*** Opening of The data ***

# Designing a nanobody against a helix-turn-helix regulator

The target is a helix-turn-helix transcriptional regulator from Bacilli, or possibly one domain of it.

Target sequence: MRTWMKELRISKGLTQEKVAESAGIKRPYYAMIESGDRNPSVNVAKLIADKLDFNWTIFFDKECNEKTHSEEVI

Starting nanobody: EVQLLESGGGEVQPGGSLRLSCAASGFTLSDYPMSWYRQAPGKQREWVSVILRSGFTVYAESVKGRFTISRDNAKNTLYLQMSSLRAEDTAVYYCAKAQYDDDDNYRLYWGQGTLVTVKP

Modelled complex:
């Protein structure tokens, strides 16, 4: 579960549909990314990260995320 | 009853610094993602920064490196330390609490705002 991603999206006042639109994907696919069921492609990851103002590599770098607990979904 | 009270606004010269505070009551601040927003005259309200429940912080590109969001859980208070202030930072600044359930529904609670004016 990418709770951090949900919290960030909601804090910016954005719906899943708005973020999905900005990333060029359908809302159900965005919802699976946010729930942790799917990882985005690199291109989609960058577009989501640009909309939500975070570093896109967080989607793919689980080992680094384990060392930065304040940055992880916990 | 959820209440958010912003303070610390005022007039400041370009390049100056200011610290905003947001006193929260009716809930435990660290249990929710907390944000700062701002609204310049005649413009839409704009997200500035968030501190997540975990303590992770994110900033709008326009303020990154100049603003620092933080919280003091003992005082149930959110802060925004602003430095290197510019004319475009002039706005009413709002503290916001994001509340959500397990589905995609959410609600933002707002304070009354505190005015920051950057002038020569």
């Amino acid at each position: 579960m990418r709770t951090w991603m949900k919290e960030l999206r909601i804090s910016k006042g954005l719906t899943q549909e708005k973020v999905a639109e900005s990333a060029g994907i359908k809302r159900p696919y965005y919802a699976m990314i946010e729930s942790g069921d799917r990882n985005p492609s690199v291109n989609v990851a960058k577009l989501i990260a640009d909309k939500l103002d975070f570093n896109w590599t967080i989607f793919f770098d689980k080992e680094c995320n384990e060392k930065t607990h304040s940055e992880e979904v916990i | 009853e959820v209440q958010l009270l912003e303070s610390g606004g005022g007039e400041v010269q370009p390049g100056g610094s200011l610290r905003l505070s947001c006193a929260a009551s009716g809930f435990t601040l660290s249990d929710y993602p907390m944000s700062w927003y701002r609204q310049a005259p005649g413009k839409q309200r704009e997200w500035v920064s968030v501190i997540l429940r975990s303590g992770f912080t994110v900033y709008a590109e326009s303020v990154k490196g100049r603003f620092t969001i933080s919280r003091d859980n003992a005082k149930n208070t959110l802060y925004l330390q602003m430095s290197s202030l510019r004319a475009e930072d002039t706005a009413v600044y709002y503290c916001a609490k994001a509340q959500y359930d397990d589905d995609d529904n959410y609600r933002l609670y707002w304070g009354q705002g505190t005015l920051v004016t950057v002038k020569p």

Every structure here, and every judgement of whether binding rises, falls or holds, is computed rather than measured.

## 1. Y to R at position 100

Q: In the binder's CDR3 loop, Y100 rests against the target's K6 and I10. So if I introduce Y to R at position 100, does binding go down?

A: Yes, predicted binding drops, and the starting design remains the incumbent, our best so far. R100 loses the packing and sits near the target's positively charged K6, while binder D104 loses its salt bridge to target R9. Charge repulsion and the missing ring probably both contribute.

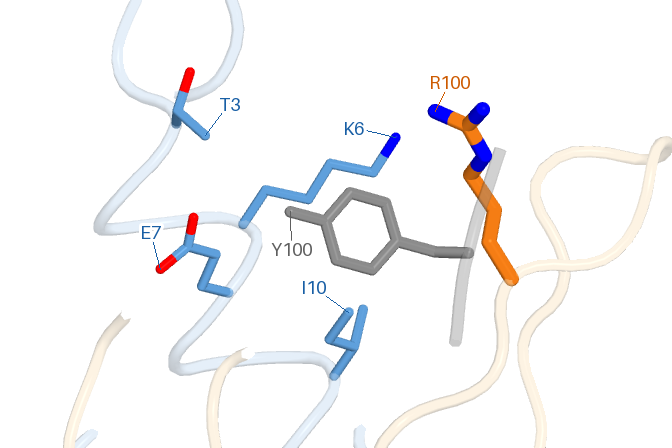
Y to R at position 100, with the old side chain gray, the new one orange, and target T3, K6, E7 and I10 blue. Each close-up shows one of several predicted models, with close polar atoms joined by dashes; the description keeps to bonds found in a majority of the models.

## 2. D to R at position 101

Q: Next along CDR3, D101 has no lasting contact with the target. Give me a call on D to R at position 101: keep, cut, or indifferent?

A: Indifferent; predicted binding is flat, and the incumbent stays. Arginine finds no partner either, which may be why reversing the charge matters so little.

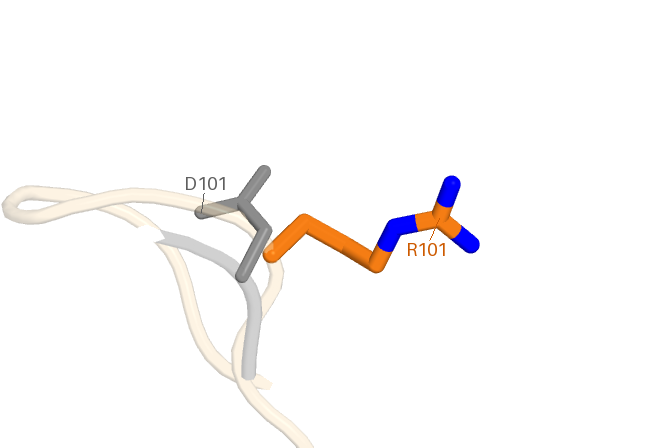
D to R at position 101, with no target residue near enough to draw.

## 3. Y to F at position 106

*** Close of The data ***

= Exercise =
Working through the records above, copy each line in which "turn" is found.

= Expected answer =
# Designing a nanobody against a helix-turn-helix regulator
The target is a helix-turn-helix transcriptional regulator from Bacilli, or possibly one domain of it.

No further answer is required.